那年,痴戆愚蠢的我不知不觉地堕入了情网。当我写信告诉父母我的恋爱对象的情况后,父亲写了一封长信教诲我对待婚姻大事要慎重,要考虑对方的家庭因素••••••等等十分至关重要的道理,可我就像莎士比亚所说的"恋爱中的男女如同一头瞎眼的驴子"那样,不把父亲的教导当一回事,反认为父亲的思想存在封建意识,回信时表示了不同意见。我不知道那时父母是怎样难过和担心的,但此后,父亲也不好干预远在千里外的女儿的自由恋爱行动,仍是每月按时给我寄钱写信问寒问暖。而混蛋的我,就在热恋期间,犯了一次我终身不能饶恕自己的罪过。热昏了头的我,在收到父亲寄来的保价信之后,像外国小说写的那些轻浮女孩儿那样,只顾自己玩乐,竟忘了回信;第二个月,父亲又按时寄钱寄信,我还是不回信;可以想见,一连两个月不见女儿来信的父母会怎样疑虑不安。到了第三个月,父母亲真是坐立不安到极点了,父亲在他的信上要我立即回信,并盖上我的图章,以示我是否还在人世。那一封写满父母焦虑心神的来信,才把我惊醒了。我这才按照父亲的嘱咐,立即回信并盖上我的图章,告诉父亲我一切平安,并且谎称,学校里活动如何多,自己如何忙于各种活动而耽误了回信,等等。父亲收到我的回信后,并未责怪我,一切都如常进行。但这件事在我的内心深处,一生都留下了无法宽恕自己的犯罪感。每当我怀念父母时,我的脑子和心里就会升起深深的负疚和自责!我不敢告诉任何人我曾有过这样令人鄙视的劣迹和令人不能容忍的不肖行为!我相信,天下所有为人父母者都能体会到父母心里的大爱和挂念之情。当我自己有了那种骨肉连心的体悟后,我的愧疚和不能原谅自己的心越来越沉重了。但是,现在我只能借这篇文字来向我在天上的父母告罪和忏悔,向我的姐妹弟弟告白我此生一次最大的过失。事实上,上帝早就对我作出了审判。我的婚姻失败和长子的早殇,就是上天对我的最严厉的惩罚和报应!这确实是我罪有应得!
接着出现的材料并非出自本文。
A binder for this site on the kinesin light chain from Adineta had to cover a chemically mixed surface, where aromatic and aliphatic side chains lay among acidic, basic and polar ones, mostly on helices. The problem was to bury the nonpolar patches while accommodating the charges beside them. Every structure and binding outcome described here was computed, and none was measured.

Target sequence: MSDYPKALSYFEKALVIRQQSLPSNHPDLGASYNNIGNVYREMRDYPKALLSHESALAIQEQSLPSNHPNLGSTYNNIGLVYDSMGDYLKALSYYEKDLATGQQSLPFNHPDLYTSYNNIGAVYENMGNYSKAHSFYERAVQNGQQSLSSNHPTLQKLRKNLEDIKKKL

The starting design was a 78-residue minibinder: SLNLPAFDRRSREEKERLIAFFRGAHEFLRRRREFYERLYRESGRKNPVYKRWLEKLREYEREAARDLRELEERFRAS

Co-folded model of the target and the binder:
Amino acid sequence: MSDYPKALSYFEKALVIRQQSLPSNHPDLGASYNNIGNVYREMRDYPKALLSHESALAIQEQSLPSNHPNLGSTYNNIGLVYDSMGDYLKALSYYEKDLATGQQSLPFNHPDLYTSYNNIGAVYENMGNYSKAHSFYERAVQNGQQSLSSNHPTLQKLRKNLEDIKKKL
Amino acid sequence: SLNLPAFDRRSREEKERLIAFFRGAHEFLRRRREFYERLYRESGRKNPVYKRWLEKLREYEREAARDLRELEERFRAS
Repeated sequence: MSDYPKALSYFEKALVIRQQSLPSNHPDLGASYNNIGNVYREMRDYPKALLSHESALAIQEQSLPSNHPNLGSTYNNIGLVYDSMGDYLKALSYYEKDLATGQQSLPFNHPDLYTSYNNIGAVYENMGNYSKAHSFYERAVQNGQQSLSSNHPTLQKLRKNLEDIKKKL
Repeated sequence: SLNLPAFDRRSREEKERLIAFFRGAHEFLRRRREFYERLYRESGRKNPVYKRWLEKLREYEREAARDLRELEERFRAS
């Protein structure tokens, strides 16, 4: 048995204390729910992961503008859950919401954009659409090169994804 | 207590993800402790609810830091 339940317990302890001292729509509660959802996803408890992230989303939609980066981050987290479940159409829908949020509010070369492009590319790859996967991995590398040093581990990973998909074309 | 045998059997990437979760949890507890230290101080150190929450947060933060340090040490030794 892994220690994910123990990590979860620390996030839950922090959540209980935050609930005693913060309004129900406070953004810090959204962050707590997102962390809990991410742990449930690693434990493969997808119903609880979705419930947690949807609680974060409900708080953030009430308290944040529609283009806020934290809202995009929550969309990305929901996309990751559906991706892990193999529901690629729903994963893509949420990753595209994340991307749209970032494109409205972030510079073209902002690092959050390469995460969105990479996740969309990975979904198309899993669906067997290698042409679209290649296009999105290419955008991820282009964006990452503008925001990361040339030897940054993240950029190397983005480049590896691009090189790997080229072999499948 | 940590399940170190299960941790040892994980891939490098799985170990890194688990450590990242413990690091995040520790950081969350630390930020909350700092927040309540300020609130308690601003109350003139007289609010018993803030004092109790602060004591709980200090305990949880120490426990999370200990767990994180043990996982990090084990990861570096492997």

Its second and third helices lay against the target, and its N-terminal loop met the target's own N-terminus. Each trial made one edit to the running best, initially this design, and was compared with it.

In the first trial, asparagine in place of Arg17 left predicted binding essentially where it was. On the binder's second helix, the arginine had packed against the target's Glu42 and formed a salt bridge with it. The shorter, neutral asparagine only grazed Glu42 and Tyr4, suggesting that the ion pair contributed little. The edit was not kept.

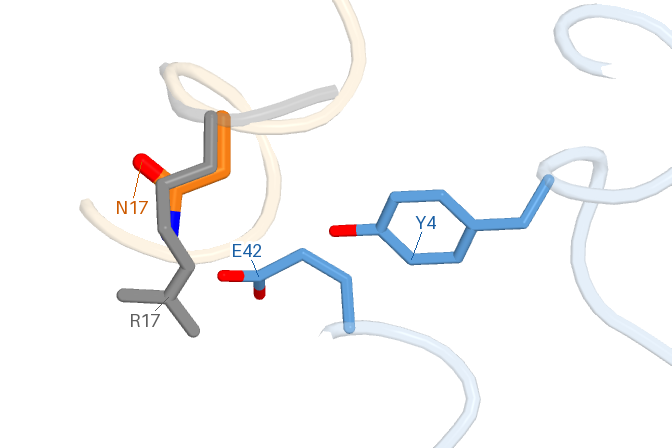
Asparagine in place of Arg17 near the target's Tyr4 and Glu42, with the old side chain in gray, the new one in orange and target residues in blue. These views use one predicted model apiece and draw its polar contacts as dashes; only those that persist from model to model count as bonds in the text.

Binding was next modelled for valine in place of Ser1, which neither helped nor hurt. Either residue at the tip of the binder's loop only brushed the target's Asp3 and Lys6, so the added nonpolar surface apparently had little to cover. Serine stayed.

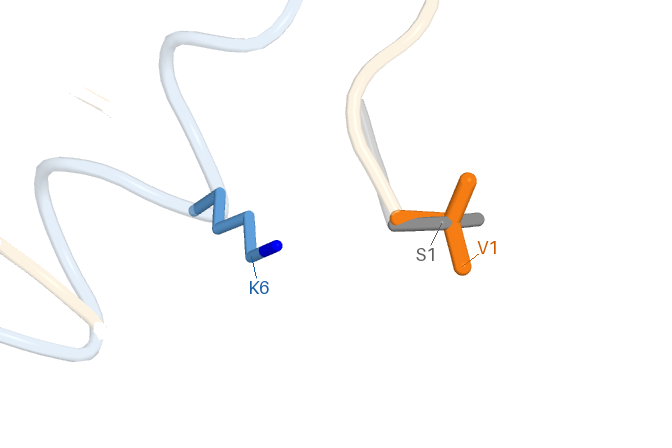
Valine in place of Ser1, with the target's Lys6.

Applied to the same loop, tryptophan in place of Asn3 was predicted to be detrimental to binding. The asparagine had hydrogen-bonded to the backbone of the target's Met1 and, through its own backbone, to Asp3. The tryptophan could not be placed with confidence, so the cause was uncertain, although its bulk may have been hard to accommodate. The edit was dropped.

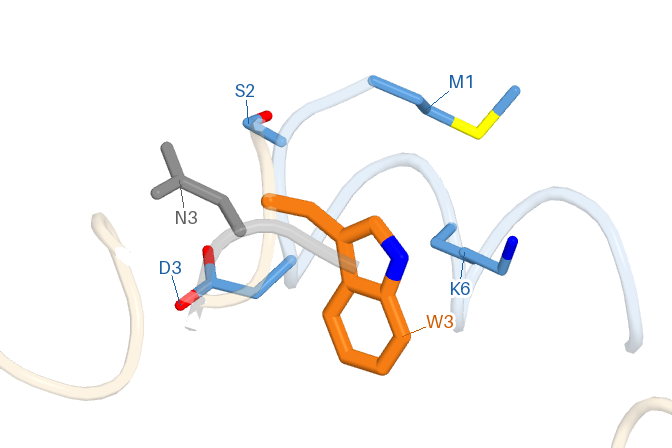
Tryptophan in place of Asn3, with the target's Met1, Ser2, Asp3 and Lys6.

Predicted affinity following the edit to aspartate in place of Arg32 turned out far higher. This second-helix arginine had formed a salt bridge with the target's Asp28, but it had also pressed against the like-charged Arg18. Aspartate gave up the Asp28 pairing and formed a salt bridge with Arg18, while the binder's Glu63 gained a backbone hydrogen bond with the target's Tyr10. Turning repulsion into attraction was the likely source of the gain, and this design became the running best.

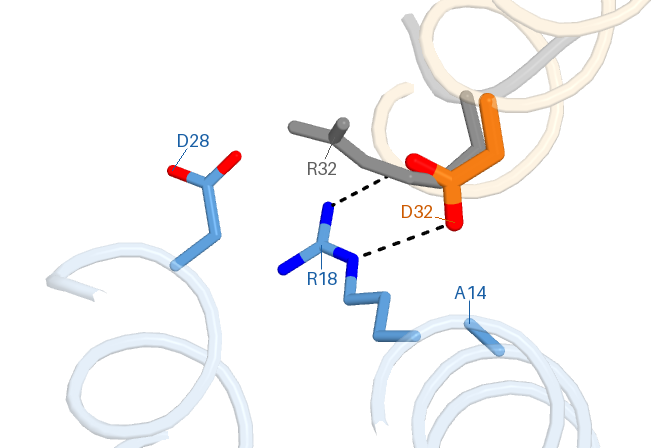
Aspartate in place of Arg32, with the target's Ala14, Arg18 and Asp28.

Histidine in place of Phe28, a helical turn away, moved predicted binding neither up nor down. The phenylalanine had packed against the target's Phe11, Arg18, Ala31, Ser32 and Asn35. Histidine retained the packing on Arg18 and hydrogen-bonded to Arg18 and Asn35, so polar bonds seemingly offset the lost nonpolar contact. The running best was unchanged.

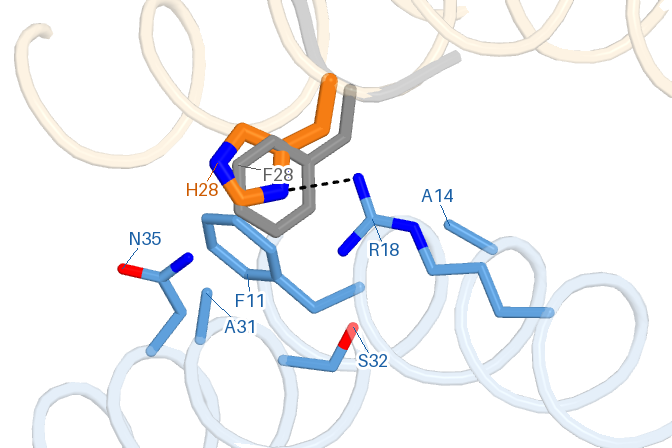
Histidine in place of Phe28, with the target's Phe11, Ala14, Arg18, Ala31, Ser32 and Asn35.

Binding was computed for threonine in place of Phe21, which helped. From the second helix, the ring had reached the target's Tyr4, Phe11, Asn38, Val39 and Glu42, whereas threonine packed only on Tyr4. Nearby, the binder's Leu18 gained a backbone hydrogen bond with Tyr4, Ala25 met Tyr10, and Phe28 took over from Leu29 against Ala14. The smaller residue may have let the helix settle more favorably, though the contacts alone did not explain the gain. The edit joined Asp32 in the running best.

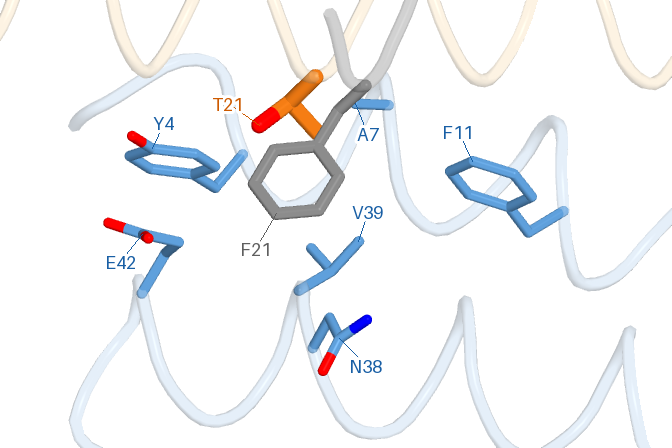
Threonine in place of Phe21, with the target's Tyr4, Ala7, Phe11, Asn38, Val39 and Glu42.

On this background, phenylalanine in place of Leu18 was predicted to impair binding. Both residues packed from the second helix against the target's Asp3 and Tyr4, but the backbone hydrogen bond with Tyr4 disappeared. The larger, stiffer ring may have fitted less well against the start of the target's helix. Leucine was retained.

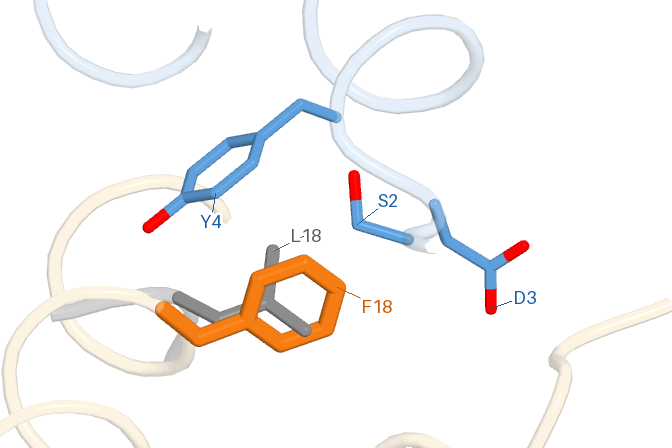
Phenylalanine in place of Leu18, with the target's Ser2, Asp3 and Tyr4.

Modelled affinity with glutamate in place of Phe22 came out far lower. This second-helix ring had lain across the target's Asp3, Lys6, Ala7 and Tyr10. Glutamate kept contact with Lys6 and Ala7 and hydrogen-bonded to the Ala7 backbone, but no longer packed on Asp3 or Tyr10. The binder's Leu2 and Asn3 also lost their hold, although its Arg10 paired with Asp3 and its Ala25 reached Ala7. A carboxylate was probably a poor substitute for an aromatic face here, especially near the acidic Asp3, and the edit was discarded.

1956年暑假,我在庆云胞兄的慷慨资助下,买了火车票回上海探望父母。庆余弟也同时回家过暑假。那年,我因搬迁到新盖的女生宿舍,受了潮气,双脚长满了水泡。父亲已是56岁的高龄了,他为我买来了中药药膏,不止一次弯着腰,耐心地仔细地为我一个一个地挑开脚上和小腿上的水泡,再小心地在疮痕上上药。经过父亲这样不辞辛苦的治疗,大约半个多月,我的双脚才又恢复了正常。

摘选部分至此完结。